TASK ITEM:
Only one stretch of the data below is wanted: the lines from the one with "How does it sit?" through the one with "Analyst: Binder helix", repeated exactly.

##### PROVIDED DATA #####

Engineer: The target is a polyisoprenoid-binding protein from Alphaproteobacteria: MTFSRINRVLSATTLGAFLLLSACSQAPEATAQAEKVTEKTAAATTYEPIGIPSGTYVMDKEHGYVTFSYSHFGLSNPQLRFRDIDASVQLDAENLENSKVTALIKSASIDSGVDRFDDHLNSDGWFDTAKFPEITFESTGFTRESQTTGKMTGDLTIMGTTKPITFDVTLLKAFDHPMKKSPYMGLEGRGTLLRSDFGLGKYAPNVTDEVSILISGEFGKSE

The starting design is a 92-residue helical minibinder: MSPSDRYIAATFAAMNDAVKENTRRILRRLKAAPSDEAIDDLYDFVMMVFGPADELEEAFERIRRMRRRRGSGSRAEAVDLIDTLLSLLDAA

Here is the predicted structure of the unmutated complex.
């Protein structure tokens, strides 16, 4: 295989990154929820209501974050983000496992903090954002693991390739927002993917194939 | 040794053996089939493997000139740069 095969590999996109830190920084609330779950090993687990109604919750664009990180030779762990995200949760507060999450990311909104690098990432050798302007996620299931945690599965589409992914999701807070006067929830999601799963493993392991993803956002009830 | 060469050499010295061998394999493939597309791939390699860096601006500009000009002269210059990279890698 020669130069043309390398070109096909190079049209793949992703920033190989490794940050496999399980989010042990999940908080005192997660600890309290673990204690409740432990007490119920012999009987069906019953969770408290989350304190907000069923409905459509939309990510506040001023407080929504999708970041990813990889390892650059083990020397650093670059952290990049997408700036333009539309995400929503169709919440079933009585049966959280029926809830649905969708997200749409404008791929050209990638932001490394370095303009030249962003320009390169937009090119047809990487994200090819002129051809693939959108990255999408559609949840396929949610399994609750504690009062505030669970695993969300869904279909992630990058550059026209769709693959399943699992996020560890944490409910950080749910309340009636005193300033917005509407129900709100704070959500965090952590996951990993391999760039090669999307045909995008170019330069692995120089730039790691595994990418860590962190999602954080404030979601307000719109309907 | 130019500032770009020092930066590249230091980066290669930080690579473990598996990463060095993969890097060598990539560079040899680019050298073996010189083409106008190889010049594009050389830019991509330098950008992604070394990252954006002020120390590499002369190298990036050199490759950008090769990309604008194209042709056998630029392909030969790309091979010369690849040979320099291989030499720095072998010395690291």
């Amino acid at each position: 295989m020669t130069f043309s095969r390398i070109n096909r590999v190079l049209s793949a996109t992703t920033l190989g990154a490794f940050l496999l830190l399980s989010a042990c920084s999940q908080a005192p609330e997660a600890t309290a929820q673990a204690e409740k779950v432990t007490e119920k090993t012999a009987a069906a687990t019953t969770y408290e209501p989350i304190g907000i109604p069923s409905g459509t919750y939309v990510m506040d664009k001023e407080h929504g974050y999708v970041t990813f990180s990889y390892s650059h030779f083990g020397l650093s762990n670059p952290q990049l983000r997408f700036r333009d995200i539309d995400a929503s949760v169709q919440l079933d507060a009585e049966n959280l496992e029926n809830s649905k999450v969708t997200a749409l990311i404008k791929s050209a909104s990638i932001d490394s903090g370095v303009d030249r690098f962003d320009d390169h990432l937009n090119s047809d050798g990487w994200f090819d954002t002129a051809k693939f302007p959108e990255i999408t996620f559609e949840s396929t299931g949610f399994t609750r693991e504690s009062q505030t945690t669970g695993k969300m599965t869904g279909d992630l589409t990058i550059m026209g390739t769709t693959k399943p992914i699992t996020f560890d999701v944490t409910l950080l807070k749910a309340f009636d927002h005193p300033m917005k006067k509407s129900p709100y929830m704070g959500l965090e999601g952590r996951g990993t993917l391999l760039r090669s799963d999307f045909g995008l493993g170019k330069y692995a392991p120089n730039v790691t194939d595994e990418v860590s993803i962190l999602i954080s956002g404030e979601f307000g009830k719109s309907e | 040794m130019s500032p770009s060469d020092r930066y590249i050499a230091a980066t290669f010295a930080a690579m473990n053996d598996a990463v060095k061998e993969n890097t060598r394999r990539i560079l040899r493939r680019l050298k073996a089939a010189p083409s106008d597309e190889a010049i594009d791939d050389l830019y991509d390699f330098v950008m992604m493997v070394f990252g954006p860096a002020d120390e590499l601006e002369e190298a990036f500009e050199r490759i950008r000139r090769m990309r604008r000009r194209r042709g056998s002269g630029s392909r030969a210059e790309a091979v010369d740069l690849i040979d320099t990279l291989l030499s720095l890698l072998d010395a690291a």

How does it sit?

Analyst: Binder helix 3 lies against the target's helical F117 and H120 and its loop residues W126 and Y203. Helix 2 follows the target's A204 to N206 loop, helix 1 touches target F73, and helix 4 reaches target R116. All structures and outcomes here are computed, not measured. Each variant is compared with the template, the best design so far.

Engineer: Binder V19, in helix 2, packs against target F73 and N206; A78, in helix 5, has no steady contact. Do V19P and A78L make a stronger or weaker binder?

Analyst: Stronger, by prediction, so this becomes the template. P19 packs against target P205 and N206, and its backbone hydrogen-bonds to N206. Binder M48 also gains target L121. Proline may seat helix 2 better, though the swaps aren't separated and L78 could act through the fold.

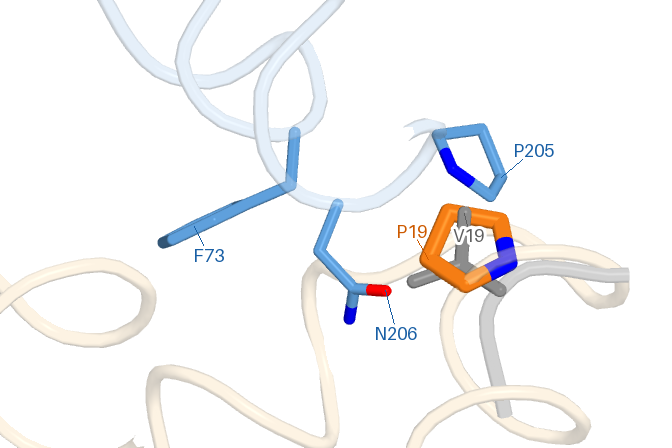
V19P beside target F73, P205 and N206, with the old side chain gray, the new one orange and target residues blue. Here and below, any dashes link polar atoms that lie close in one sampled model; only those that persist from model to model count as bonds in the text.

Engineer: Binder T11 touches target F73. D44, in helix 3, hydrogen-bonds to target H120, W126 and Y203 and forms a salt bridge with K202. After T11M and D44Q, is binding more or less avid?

#####
##### PROVIDED DATA #####

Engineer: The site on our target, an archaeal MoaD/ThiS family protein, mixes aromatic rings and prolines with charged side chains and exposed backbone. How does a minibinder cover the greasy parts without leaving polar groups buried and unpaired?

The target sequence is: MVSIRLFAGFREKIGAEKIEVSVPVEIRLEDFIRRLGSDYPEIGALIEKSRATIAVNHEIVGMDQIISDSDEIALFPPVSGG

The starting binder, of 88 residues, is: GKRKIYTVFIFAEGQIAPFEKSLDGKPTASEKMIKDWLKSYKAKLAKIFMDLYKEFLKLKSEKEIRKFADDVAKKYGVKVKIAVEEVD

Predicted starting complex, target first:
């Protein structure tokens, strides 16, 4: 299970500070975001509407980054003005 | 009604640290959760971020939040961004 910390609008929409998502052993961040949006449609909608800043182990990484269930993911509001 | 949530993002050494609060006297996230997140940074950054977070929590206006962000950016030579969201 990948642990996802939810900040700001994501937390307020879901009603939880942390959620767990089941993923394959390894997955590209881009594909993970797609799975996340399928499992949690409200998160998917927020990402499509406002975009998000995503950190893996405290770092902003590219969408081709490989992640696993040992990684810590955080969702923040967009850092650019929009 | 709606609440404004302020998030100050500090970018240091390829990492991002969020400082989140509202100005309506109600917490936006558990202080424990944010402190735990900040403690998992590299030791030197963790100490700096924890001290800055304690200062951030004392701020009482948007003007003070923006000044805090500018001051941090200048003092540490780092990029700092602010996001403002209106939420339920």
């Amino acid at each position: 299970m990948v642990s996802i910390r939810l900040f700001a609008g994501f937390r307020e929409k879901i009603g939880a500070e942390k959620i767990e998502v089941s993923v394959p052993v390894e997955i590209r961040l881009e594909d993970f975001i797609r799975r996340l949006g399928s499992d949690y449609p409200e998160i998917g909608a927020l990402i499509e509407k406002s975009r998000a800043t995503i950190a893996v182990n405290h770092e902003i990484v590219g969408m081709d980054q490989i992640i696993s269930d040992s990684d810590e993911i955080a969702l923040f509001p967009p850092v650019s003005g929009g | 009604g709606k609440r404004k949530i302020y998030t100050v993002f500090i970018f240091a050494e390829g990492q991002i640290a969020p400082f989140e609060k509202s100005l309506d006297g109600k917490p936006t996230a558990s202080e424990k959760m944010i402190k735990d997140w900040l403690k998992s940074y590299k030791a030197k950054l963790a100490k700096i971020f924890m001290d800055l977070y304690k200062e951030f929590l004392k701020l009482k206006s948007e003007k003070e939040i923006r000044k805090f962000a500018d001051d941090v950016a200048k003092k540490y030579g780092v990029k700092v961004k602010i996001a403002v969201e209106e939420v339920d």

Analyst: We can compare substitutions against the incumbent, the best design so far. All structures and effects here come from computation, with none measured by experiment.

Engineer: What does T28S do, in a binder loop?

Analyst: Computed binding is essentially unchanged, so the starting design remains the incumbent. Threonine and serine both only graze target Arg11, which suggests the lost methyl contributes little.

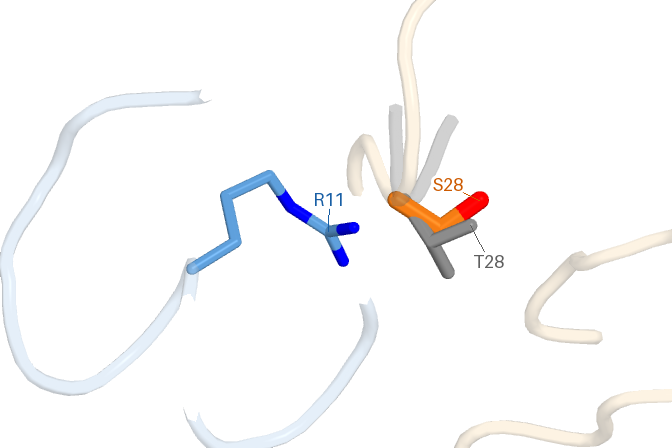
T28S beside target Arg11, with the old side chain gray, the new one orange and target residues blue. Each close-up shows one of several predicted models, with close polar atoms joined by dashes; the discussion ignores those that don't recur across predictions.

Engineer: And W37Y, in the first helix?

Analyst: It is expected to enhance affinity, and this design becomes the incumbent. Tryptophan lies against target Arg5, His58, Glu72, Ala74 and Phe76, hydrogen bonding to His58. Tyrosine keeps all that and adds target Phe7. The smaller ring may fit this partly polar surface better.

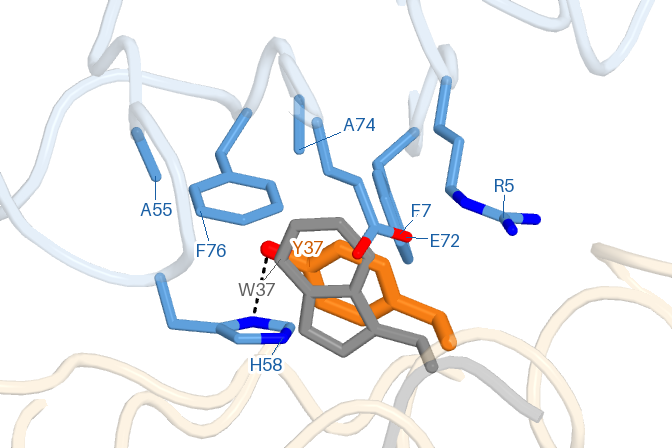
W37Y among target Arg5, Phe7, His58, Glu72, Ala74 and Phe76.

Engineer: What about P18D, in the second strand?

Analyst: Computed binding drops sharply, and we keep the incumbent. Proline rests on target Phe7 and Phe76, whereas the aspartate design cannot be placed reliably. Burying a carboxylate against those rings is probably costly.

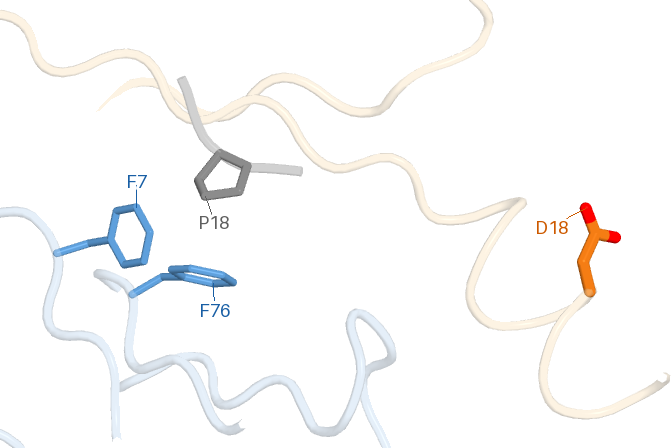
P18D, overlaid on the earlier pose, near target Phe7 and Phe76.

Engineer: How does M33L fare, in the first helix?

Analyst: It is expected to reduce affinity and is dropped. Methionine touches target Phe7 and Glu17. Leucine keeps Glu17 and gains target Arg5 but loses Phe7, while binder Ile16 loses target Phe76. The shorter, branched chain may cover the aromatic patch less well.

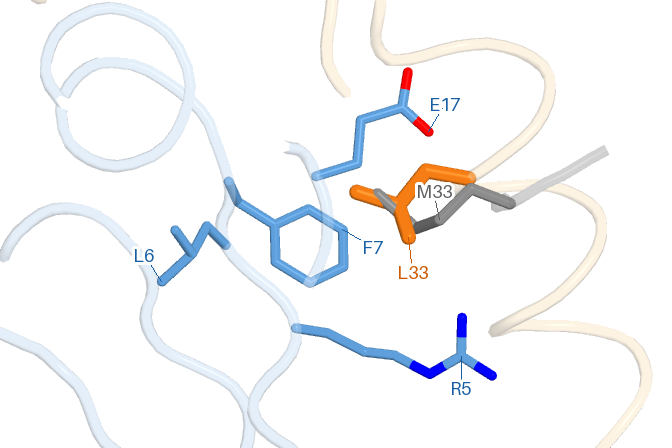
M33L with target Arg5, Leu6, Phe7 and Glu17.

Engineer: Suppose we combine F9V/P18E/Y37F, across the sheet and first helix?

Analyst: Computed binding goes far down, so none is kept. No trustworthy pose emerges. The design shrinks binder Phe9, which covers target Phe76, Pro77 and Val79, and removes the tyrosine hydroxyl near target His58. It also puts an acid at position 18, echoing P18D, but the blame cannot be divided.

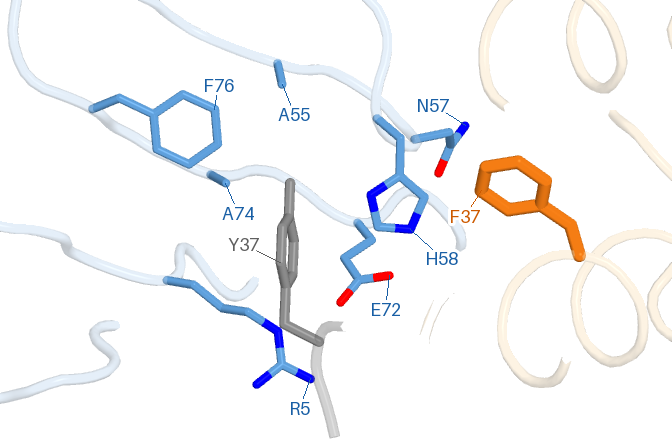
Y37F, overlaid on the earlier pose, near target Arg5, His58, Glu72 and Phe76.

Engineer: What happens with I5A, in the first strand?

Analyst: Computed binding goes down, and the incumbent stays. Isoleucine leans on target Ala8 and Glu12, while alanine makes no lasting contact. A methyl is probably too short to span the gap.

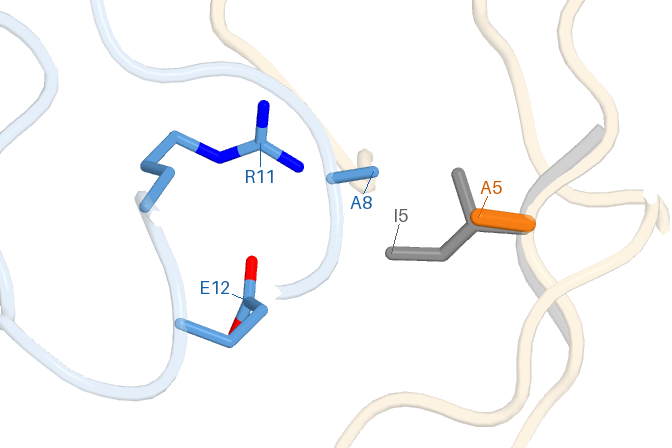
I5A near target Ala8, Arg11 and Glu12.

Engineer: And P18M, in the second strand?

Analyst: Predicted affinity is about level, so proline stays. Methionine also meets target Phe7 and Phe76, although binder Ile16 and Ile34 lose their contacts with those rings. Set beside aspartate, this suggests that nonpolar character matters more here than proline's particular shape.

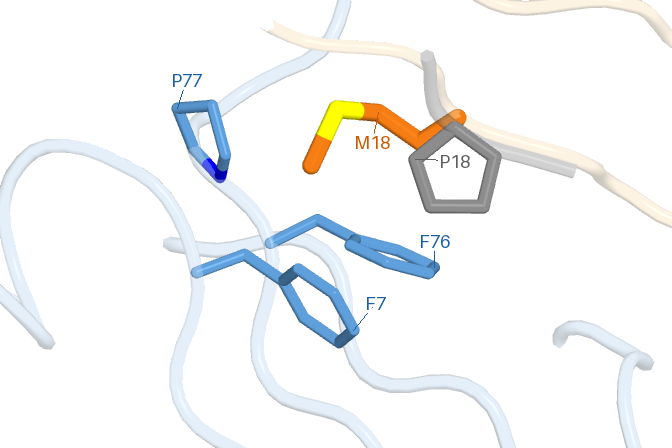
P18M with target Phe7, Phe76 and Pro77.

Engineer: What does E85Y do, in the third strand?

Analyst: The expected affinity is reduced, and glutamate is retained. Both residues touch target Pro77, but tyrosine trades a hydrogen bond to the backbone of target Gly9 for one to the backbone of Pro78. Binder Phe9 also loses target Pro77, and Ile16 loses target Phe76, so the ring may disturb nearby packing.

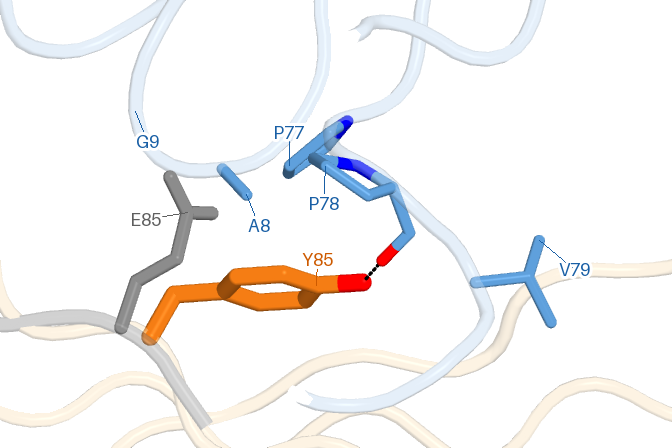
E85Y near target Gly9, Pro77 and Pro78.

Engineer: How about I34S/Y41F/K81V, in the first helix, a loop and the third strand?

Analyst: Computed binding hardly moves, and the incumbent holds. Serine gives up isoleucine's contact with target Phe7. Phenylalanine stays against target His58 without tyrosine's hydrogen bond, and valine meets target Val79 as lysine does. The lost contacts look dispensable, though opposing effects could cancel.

#####
##### PROVIDED DATA #####

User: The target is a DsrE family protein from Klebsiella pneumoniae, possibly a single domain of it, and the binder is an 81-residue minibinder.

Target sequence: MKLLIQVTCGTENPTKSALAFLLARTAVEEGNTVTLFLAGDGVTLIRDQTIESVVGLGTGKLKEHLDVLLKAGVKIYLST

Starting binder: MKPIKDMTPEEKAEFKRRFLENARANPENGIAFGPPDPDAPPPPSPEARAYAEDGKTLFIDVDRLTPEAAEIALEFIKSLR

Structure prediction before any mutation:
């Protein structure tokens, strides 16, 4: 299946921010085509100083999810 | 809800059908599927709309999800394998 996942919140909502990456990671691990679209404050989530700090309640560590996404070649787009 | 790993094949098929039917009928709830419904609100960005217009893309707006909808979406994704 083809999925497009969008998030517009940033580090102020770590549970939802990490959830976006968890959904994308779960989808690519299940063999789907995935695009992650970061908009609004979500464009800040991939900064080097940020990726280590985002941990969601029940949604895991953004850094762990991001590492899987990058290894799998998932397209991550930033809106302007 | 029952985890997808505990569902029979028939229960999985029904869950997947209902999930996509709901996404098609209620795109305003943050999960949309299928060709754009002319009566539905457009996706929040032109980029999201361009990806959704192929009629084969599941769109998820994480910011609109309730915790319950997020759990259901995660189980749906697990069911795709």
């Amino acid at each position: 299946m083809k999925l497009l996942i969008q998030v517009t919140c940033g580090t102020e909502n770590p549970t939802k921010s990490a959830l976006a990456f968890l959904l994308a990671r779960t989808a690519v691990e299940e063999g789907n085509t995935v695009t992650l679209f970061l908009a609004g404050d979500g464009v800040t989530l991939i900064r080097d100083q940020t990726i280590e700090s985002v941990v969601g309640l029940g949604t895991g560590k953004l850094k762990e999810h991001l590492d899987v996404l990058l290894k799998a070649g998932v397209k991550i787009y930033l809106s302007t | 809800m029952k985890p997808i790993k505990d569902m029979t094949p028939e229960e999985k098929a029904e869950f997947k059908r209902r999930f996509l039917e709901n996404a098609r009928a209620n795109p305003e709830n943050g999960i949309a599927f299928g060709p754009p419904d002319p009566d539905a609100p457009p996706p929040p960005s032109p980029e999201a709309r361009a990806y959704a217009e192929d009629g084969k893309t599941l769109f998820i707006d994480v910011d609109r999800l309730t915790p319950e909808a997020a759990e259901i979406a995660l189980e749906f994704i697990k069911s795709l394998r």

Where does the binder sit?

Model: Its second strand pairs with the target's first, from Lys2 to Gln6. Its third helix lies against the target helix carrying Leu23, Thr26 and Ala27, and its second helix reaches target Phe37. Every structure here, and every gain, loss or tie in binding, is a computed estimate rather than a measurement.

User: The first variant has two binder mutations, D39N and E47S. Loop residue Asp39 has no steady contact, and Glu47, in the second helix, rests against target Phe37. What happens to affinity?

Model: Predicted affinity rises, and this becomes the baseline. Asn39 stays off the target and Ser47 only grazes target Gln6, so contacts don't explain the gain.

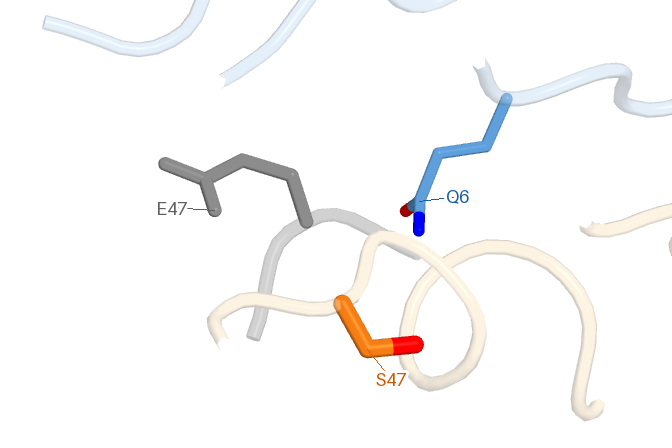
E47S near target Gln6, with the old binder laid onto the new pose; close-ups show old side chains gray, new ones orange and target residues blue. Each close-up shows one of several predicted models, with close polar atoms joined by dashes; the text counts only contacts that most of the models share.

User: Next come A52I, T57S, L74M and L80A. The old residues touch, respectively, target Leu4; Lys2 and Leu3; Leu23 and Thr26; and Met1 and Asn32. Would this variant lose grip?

#####

SOLVED EXERCISE:
How does it sit?

Analyst: Binder helix 3 lies against the target's helical F117 and H120 and its loop residues W126 and Y203. Helix 2 follows the target's A204 to N206 loop, helix 1 touches target F73, and helix 4 reaches target R116. All structures and outcomes here are computed, not measured. Each variant is compared with the template, the best design so far.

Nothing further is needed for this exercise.